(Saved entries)
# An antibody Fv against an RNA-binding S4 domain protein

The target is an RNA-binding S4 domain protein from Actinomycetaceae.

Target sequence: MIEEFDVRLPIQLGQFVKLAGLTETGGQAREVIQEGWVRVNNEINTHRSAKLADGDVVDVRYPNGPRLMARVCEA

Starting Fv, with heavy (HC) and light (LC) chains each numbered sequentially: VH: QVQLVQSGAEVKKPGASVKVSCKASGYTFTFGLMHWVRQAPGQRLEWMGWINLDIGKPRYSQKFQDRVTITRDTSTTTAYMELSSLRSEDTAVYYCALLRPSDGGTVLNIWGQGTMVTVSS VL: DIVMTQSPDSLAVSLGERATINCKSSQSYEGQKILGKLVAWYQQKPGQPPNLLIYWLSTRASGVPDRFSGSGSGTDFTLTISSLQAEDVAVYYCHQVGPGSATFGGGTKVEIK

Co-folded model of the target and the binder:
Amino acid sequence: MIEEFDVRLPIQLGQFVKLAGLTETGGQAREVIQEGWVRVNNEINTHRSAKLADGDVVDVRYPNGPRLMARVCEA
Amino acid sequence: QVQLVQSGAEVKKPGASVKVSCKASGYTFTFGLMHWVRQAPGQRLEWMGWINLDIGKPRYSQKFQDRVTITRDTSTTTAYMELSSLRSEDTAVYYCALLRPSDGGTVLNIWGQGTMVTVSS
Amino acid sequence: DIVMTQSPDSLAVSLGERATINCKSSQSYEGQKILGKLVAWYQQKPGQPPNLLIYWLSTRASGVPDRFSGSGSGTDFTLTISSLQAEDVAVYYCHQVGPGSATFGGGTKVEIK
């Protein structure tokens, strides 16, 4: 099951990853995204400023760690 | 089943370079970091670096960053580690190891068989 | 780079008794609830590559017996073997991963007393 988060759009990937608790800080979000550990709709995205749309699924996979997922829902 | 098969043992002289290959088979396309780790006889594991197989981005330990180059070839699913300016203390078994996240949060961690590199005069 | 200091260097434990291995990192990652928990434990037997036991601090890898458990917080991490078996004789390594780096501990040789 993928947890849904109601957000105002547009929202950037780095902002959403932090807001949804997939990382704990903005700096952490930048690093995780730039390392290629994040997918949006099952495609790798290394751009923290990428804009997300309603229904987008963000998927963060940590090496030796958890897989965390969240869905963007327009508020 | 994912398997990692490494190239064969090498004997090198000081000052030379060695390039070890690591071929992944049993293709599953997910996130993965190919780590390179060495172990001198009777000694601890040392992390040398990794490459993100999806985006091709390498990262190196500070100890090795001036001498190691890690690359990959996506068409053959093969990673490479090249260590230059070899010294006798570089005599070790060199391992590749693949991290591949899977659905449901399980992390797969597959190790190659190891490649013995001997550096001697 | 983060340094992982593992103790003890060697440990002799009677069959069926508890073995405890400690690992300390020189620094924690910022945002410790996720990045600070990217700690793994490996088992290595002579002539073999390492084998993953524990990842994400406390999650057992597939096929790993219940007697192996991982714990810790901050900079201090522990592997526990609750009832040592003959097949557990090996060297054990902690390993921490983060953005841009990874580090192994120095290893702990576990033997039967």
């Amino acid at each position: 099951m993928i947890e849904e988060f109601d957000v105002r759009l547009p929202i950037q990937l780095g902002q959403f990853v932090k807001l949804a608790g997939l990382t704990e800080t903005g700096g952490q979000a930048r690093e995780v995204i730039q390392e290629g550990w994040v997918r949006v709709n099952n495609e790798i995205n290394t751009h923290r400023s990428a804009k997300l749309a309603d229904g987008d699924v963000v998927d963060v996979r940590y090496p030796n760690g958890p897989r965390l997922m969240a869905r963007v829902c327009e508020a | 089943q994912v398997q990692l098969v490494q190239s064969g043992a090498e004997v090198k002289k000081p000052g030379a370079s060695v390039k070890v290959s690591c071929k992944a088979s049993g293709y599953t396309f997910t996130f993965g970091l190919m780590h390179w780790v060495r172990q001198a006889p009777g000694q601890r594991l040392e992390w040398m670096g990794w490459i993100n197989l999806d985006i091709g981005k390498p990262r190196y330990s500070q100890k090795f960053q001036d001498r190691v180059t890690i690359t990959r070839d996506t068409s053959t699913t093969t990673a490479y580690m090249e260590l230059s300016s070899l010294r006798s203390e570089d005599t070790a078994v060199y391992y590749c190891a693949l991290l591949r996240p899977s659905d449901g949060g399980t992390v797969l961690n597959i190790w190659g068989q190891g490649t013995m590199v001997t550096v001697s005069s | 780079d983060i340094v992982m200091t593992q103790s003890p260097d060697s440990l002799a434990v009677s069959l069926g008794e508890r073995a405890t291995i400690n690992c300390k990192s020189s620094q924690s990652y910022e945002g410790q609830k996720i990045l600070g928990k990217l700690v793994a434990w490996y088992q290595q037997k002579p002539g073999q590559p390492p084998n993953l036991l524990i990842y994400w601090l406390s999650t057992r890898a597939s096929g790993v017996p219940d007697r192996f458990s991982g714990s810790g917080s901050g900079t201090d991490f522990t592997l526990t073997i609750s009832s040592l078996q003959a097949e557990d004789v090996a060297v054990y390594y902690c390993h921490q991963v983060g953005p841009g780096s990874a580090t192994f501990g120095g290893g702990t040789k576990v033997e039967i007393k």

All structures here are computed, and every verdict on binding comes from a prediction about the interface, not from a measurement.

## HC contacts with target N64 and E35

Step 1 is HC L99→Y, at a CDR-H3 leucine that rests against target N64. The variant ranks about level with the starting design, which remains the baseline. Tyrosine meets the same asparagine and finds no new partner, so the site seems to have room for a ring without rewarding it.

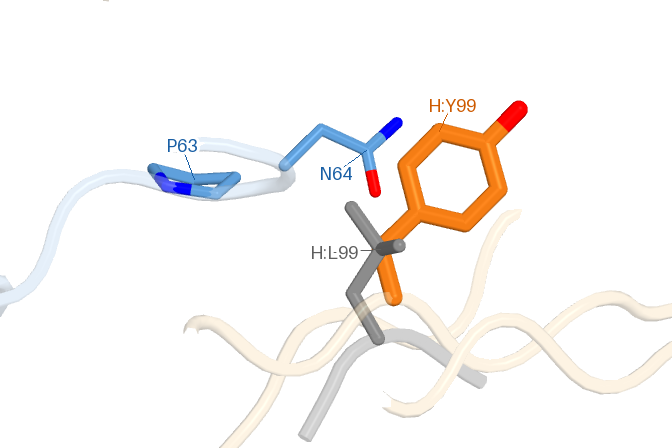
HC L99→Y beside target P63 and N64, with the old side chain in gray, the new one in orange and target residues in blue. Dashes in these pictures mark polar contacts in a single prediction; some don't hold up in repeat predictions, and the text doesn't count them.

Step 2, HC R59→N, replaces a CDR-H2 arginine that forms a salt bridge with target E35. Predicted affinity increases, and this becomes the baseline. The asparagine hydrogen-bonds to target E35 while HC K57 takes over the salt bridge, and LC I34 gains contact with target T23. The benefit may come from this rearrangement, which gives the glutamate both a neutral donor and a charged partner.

---

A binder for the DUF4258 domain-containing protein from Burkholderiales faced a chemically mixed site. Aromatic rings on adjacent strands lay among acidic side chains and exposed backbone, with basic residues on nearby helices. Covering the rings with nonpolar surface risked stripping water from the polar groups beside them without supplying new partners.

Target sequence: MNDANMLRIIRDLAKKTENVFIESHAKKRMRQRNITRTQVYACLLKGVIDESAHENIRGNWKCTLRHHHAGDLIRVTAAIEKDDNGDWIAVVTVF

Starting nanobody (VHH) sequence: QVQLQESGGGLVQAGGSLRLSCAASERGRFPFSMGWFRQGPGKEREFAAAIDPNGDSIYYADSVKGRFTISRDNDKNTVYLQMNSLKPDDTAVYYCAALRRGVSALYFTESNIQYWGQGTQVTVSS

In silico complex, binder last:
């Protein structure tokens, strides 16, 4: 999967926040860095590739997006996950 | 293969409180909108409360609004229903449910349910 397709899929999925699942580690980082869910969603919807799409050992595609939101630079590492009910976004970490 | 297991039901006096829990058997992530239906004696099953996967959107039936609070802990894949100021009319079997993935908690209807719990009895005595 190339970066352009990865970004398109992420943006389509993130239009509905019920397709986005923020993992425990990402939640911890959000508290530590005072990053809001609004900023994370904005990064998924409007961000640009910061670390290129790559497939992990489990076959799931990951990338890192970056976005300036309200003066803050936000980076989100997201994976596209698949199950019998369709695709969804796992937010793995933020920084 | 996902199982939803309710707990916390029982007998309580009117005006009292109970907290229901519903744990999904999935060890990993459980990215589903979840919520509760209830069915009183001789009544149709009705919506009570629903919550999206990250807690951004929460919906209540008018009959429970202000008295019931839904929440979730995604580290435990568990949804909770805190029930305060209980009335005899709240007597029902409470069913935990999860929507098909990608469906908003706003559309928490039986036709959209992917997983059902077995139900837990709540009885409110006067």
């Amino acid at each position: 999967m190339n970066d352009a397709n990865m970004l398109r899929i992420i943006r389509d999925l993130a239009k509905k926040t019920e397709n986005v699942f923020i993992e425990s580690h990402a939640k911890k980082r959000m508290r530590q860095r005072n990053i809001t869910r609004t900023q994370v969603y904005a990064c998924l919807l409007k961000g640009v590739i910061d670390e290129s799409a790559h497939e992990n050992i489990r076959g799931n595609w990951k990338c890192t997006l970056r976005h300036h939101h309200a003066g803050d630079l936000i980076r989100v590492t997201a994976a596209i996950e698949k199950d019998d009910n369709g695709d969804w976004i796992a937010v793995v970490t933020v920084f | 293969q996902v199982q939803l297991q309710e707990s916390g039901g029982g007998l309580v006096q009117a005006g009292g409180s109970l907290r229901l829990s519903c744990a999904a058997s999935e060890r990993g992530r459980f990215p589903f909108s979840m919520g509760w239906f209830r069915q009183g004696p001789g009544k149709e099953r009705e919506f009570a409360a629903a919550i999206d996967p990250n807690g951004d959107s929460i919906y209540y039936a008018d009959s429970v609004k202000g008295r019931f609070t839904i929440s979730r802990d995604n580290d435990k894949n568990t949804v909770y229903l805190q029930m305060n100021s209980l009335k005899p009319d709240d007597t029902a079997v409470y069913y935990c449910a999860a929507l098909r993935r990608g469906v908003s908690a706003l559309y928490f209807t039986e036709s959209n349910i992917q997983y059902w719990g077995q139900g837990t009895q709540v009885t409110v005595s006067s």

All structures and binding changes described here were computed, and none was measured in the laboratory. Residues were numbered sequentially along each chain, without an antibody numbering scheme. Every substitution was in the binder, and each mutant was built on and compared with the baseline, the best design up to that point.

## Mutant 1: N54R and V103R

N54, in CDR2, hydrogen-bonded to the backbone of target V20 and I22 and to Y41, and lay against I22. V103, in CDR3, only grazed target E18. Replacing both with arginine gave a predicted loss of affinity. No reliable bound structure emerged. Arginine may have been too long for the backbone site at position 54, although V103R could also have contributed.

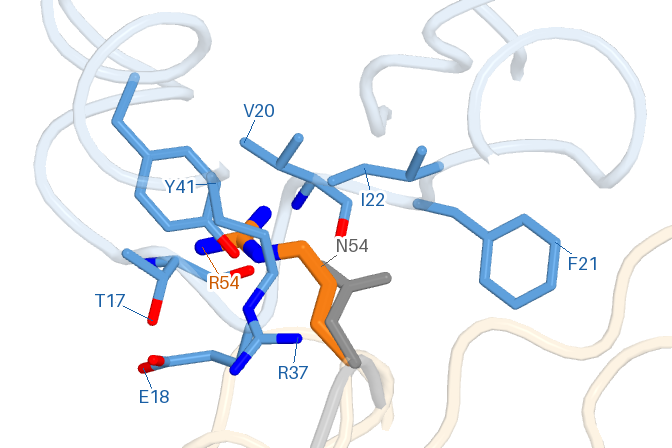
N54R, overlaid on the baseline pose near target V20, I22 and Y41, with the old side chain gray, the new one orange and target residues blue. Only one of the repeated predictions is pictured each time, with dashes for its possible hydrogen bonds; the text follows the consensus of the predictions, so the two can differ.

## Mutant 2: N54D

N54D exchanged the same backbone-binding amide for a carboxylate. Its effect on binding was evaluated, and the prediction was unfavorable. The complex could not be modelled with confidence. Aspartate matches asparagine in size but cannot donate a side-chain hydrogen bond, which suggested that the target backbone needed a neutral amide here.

---

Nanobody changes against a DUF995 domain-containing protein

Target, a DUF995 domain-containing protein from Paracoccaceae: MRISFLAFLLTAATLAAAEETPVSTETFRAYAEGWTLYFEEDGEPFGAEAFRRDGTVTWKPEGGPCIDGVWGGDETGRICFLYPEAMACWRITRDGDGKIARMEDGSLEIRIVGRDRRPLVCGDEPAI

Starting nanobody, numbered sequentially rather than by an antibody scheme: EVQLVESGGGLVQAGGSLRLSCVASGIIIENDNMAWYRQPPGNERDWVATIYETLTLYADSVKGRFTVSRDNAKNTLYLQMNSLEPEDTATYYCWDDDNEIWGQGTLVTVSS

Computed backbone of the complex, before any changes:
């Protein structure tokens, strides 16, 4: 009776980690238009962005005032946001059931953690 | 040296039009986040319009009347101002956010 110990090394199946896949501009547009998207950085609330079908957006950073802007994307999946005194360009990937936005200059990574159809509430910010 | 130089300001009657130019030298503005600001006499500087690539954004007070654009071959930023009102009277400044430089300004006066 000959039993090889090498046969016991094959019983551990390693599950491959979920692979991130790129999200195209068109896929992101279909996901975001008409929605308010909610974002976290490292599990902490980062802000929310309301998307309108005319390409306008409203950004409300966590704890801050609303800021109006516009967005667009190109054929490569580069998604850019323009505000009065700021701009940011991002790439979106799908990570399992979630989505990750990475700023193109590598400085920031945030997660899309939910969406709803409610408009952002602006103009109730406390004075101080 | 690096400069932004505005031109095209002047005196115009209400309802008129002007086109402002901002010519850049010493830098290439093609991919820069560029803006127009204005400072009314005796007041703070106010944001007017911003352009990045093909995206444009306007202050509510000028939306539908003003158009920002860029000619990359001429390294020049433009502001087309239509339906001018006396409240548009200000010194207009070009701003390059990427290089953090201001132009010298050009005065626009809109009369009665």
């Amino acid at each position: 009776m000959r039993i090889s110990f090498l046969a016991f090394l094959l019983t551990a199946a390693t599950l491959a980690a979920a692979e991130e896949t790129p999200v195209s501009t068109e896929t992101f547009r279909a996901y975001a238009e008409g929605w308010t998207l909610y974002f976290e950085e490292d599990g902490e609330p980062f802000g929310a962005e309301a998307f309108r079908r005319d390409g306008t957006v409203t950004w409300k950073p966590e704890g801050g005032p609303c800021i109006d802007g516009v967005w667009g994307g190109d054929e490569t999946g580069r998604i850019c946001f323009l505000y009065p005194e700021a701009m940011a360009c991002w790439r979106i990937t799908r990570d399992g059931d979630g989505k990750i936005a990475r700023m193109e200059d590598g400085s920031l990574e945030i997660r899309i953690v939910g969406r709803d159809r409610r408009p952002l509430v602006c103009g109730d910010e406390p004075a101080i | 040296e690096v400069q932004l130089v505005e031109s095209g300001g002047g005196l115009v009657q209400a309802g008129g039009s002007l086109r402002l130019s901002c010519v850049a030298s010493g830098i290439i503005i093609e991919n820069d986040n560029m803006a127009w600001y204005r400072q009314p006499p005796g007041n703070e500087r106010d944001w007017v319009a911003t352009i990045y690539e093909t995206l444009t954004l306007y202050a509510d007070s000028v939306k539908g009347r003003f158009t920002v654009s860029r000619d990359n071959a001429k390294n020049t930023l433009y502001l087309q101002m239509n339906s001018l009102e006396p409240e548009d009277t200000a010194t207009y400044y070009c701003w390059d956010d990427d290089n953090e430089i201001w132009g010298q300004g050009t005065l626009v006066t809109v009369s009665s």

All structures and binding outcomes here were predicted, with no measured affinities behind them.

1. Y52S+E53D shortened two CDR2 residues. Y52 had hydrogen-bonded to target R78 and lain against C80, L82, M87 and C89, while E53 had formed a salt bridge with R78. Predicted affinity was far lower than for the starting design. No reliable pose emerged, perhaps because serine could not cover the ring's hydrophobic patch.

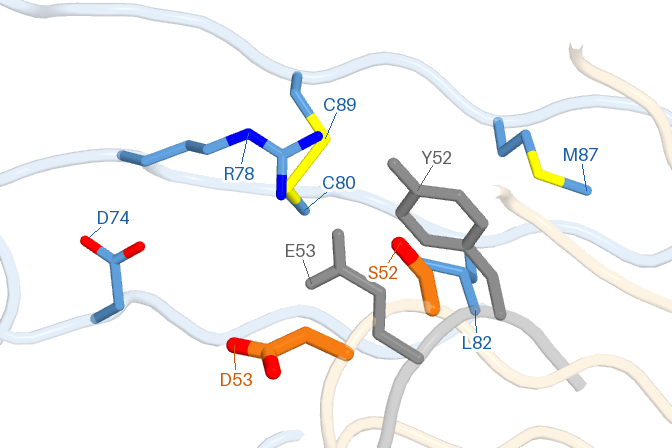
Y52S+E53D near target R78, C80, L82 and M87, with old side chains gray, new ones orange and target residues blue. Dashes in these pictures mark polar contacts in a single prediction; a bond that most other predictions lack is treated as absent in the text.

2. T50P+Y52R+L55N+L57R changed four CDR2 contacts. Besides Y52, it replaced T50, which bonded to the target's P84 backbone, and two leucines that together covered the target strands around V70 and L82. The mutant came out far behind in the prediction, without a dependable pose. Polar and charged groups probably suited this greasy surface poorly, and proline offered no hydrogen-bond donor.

- About this exercise
Starting with the line above that holds "## Mutant 2: N54D" and stopping with the line that holds "N54D exchanged the", reproduce each line exactly, omitting all other lines.

- Solution to the exercise
## Mutant 2: N54D

N54D exchanged the same backbone-binding amide for a carboxylate. Its effect on binding was evaluated, and the prediction was unfavorable. The complex could not be modelled with confidence. Aspartate matches asparagine in size but cannot donate a side-chain hydrogen bond, which suggested that the target backbone needed a neutral amide here.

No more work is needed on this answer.